THE TASK
Give the records below again exactly, and exclude each picture.

Excerpts from a dataset:
════════

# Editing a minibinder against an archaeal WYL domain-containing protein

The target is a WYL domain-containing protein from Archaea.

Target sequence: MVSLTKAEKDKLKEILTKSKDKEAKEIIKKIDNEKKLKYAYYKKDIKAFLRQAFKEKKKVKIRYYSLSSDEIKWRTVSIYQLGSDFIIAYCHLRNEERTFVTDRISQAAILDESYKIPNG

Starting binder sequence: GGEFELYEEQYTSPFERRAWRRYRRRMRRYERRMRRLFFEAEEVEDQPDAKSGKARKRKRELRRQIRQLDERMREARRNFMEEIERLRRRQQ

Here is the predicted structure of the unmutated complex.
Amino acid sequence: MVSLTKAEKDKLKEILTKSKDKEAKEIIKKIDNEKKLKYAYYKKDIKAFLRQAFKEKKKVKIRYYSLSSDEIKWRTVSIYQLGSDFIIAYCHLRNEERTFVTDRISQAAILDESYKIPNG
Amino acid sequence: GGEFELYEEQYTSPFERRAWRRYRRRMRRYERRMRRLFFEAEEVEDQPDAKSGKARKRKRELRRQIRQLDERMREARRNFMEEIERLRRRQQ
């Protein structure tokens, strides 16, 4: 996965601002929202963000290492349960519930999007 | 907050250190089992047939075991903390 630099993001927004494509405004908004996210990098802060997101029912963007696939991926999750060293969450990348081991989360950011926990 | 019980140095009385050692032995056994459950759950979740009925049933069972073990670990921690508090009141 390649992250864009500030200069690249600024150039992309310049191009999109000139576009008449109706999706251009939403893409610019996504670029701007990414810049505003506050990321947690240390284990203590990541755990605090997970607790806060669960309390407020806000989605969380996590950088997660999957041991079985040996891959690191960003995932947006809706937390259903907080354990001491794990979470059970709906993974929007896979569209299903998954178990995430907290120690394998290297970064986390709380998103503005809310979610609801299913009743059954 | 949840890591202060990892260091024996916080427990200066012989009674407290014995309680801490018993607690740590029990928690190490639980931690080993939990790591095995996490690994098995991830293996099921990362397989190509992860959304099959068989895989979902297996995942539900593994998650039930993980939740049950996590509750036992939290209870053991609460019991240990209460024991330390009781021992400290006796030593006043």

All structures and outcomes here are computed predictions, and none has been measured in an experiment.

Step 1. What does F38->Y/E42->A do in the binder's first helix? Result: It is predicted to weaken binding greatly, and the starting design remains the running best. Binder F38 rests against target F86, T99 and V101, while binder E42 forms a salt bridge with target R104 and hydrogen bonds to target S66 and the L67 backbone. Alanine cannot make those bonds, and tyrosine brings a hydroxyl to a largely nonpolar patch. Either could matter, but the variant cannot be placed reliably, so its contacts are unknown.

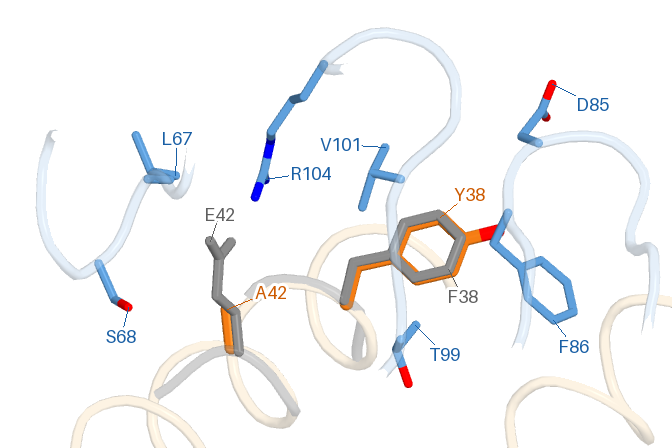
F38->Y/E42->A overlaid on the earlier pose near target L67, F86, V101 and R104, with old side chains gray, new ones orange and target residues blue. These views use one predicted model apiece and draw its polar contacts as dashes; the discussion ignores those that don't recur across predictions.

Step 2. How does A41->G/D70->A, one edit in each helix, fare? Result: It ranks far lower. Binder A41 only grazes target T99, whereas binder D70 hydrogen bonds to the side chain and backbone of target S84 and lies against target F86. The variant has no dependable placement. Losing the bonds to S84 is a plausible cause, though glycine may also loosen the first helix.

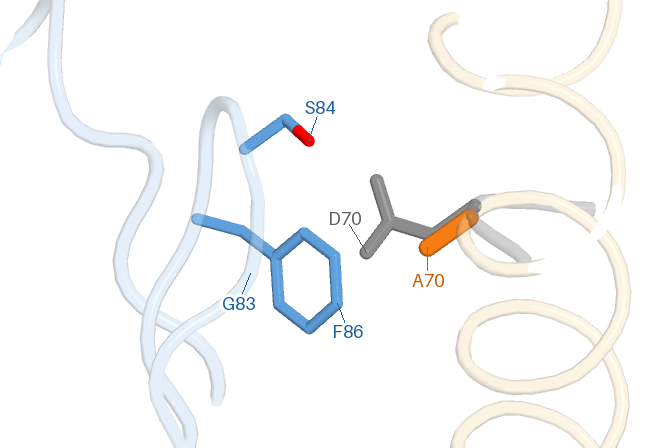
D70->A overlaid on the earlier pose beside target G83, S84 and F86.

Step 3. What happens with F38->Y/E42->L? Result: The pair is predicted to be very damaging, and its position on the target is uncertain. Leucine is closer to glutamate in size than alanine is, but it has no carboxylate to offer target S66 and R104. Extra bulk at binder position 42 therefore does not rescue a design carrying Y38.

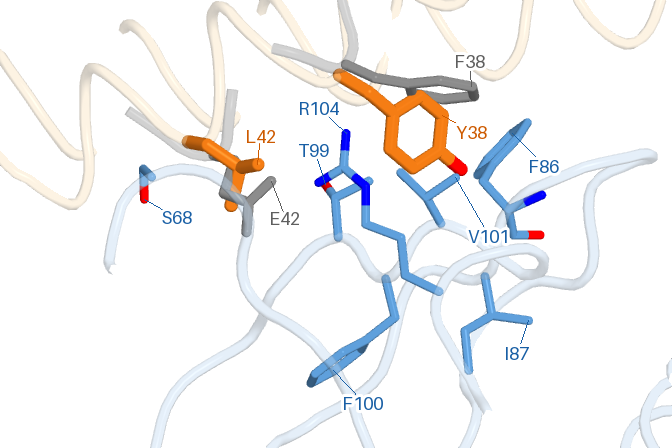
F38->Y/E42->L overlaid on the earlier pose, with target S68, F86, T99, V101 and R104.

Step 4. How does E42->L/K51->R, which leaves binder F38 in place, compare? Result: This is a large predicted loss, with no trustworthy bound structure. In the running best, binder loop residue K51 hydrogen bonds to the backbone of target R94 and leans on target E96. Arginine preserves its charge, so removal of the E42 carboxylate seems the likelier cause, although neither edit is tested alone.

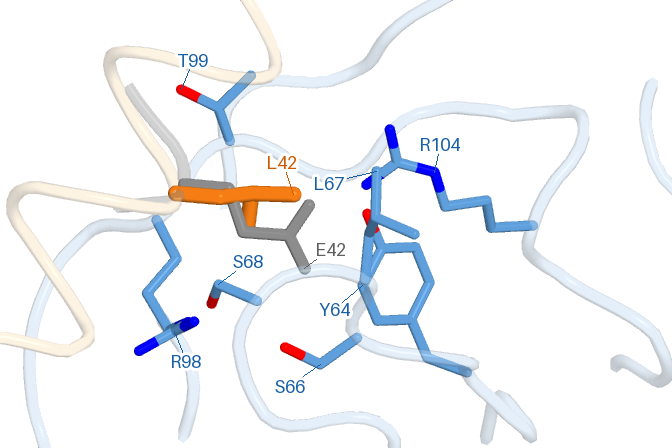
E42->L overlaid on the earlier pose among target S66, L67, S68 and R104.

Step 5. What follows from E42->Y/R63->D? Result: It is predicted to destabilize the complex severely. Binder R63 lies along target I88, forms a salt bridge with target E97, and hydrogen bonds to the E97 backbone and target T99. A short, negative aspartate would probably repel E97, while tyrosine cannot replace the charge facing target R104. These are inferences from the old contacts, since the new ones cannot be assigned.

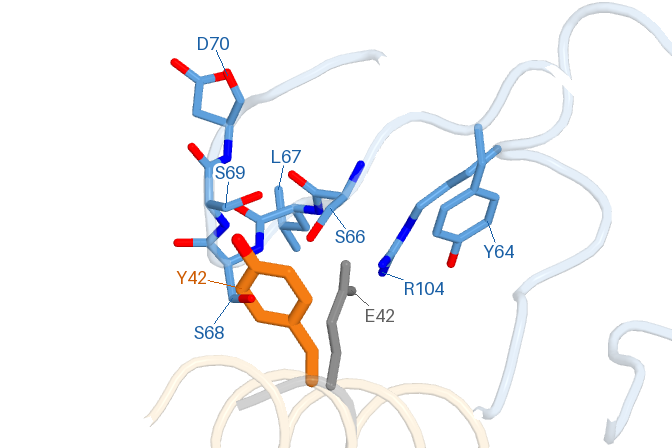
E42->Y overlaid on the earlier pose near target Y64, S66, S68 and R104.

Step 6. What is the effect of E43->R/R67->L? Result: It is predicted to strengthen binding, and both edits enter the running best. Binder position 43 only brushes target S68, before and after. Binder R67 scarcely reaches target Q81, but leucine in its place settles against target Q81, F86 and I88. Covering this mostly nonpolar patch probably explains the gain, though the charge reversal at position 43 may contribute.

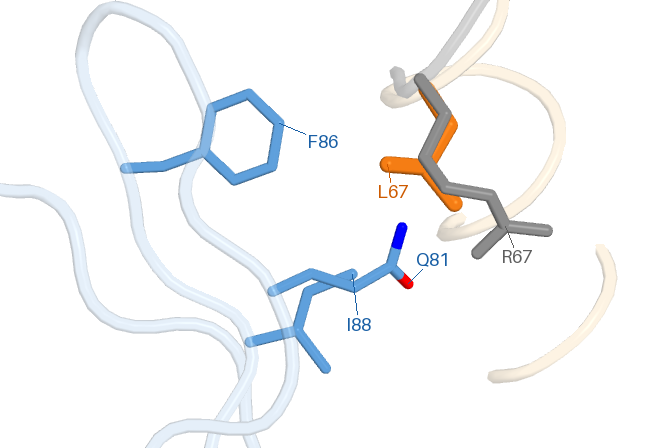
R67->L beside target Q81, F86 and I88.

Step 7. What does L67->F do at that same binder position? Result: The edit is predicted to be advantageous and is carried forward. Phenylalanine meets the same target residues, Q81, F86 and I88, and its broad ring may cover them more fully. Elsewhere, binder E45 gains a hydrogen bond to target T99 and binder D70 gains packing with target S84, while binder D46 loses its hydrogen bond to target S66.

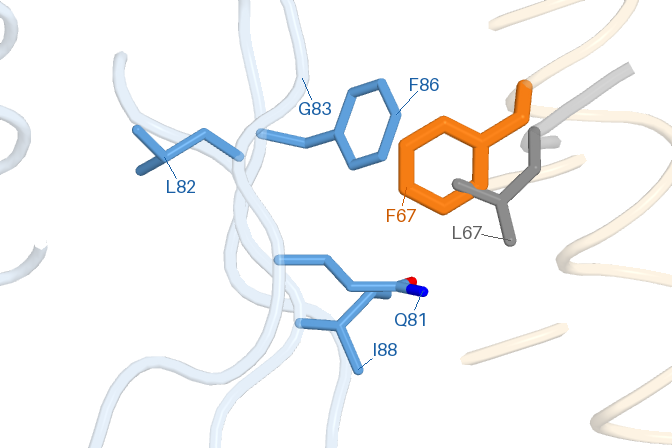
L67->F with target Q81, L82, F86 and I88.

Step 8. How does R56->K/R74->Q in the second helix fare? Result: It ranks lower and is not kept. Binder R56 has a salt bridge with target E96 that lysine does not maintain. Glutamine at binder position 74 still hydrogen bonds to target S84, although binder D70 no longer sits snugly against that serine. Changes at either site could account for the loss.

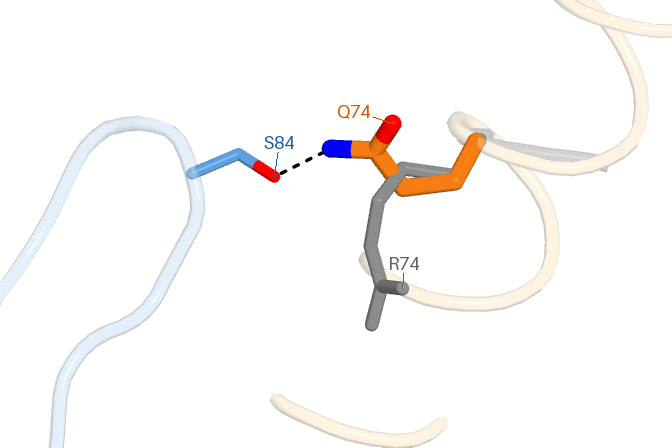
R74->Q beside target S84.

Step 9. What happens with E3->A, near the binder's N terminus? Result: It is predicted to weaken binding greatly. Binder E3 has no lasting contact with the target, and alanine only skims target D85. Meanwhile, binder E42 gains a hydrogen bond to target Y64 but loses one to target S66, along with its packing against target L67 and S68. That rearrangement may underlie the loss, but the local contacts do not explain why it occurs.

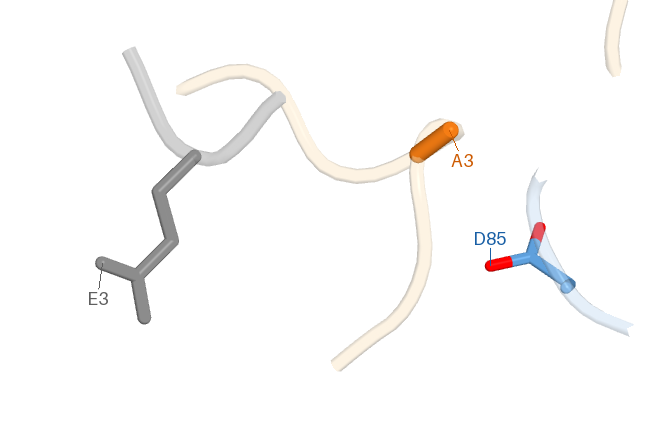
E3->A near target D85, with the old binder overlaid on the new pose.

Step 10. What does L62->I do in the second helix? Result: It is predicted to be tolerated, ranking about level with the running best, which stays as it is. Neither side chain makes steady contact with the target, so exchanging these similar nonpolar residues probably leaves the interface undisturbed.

════════

RESULT BELOW
# Editing a minibinder against an archaeal WYL domain-containing protein

The target is a WYL domain-containing protein from Archaea.

Target sequence: MVSLTKAEKDKLKEILTKSKDKEAKEIIKKIDNEKKLKYAYYKKDIKAFLRQAFKEKKKVKIRYYSLSSDEIKWRTVSIYQLGSDFIIAYCHLRNEERTFVTDRISQAAILDESYKIPNG

Starting binder sequence: GGEFELYEEQYTSPFERRAWRRYRRRMRRYERRMRRLFFEAEEVEDQPDAKSGKARKRKRELRRQIRQLDERMREARRNFMEEIERLRRRQQ

Here is the predicted structure of the unmutated complex.
Amino acid sequence: MVSLTKAEKDKLKEILTKSKDKEAKEIIKKIDNEKKLKYAYYKKDIKAFLRQAFKEKKKVKIRYYSLSSDEIKWRTVSIYQLGSDFIIAYCHLRNEERTFVTDRISQAAILDESYKIPNG
Amino acid sequence: GGEFELYEEQYTSPFERRAWRRYRRRMRRYERRMRRLFFEAEEVEDQPDAKSGKARKRKRELRRQIRQLDERMREARRNFMEEIERLRRRQQ
């Protein structure tokens, strides 16, 4: 996965601002929202963000290492349960519930999007 | 907050250190089992047939075991903390 630099993001927004494509405004908004996210990098802060997101029912963007696939991926999750060293969450990348081991989360950011926990 | 019980140095009385050692032995056994459950759950979740009925049933069972073990670990921690508090009141 390649992250864009500030200069690249600024150039992309310049191009999109000139576009008449109706999706251009939403893409610019996504670029701007990414810049505003506050990321947690240390284990203590990541755990605090997970607790806060669960309390407020806000989605969380996590950088997660999957041991079985040996891959690191960003995932947006809706937390259903907080354990001491794990979470059970709906993974929007896979569209299903998954178990995430907290120690394998290297970064986390709380998103503005809310979610609801299913009743059954 | 949840890591202060990892260091024996916080427990200066012989009674407290014995309680801490018993607690740590029990928690190490639980931690080993939990790591095995996490690994098995991830293996099921990362397989190509992860959304099959068989895989979902297996995942539900593994998650039930993980939740049950996590509750036992939290209870053991609460019991240990209460024991330390009781021992400290006796030593006043």

All structures and outcomes here are computed predictions, and none has been measured in an experiment.

Step 1. What does F38->Y/E42->A do in the binder's first helix? Result: It is predicted to weaken binding greatly, and the starting design remains the running best. Binder F38 rests against target F86, T99 and V101, while binder E42 forms a salt bridge with target R104 and hydrogen bonds to target S66 and the L67 backbone. Alanine cannot make those bonds, and tyrosine brings a hydroxyl to a largely nonpolar patch. Either could matter, but the variant cannot be placed reliably, so its contacts are unknown.

F38->Y/E42->A overlaid on the earlier pose near target L67, F86, V101 and R104, with old side chains gray, new ones orange and target residues blue. These views use one predicted model apiece and draw its polar contacts as dashes; the discussion ignores those that don't recur across predictions.

Step 2. How does A41->G/D70->A, one edit in each helix, fare? Result: It ranks far lower. Binder A41 only grazes target T99, whereas binder D70 hydrogen bonds to the side chain and backbone of target S84 and lies against target F86. The variant has no dependable placement. Losing the bonds to S84 is a plausible cause, though glycine may also loosen the first helix.

D70->A overlaid on the earlier pose beside target G83, S84 and F86.

Step 3. What happens with F38->Y/E42->L? Result: The pair is predicted to be very damaging, and its position on the target is uncertain. Leucine is closer to glutamate in size than alanine is, but it has no carboxylate to offer target S66 and R104. Extra bulk at binder position 42 therefore does not rescue a design carrying Y38.

F38->Y/E42->L overlaid on the earlier pose, with target S68, F86, T99, V101 and R104.

Step 4. How does E42->L/K51->R, which leaves binder F38 in place, compare? Result: This is a large predicted loss, with no trustworthy bound structure. In the running best, binder loop residue K51 hydrogen bonds to the backbone of target R94 and leans on target E96. Arginine preserves its charge, so removal of the E42 carboxylate seems the likelier cause, although neither edit is tested alone.

E42->L overlaid on the earlier pose among target S66, L67, S68 and R104.

Step 5. What follows from E42->Y/R63->D? Result: It is predicted to destabilize the complex severely. Binder R63 lies along target I88, forms a salt bridge with target E97, and hydrogen bonds to the E97 backbone and target T99. A short, negative aspartate would probably repel E97, while tyrosine cannot replace the charge facing target R104. These are inferences from the old contacts, since the new ones cannot be assigned.

E42->Y overlaid on the earlier pose near target Y64, S66, S68 and R104.

Step 6. What is the effect of E43->R/R67->L? Result: It is predicted to strengthen binding, and both edits enter the running best. Binder position 43 only brushes target S68, before and after. Binder R67 scarcely reaches target Q81, but leucine in its place settles against target Q81, F86 and I88. Covering this mostly nonpolar patch probably explains the gain, though the charge reversal at position 43 may contribute.

R67->L beside target Q81, F86 and I88.

Step 7. What does L67->F do at that same binder position? Result: The edit is predicted to be advantageous and is carried forward. Phenylalanine meets the same target residues, Q81, F86 and I88, and its broad ring may cover them more fully. Elsewhere, binder E45 gains a hydrogen bond to target T99 and binder D70 gains packing with target S84, while binder D46 loses its hydrogen bond to target S66.

L67->F with target Q81, L82, F86 and I88.

Step 8. How does R56->K/R74->Q in the second helix fare? Result: It ranks lower and is not kept. Binder R56 has a salt bridge with target E96 that lysine does not maintain. Glutamine at binder position 74 still hydrogen bonds to target S84, although binder D70 no longer sits snugly against that serine. Changes at either site could account for the loss.

R74->Q beside target S84.

Step 9. What happens with E3->A, near the binder's N terminus? Result: It is predicted to weaken binding greatly. Binder E3 has no lasting contact with the target, and alanine only skims target D85. Meanwhile, binder E42 gains a hydrogen bond to target Y64 but loses one to target S66, along with its packing against target L67 and S68. That rearrangement may underlie the loss, but the local contacts do not explain why it occurs.

E3->A near target D85, with the old binder overlaid on the new pose.

Step 10. What does L62->I do in the second helix? Result: It is predicted to be tolerated, ranking about level with the running best, which stays as it is. Neither side chain makes steady contact with the target, so exchanging these similar nonpolar residues probably leaves the interface undisturbed.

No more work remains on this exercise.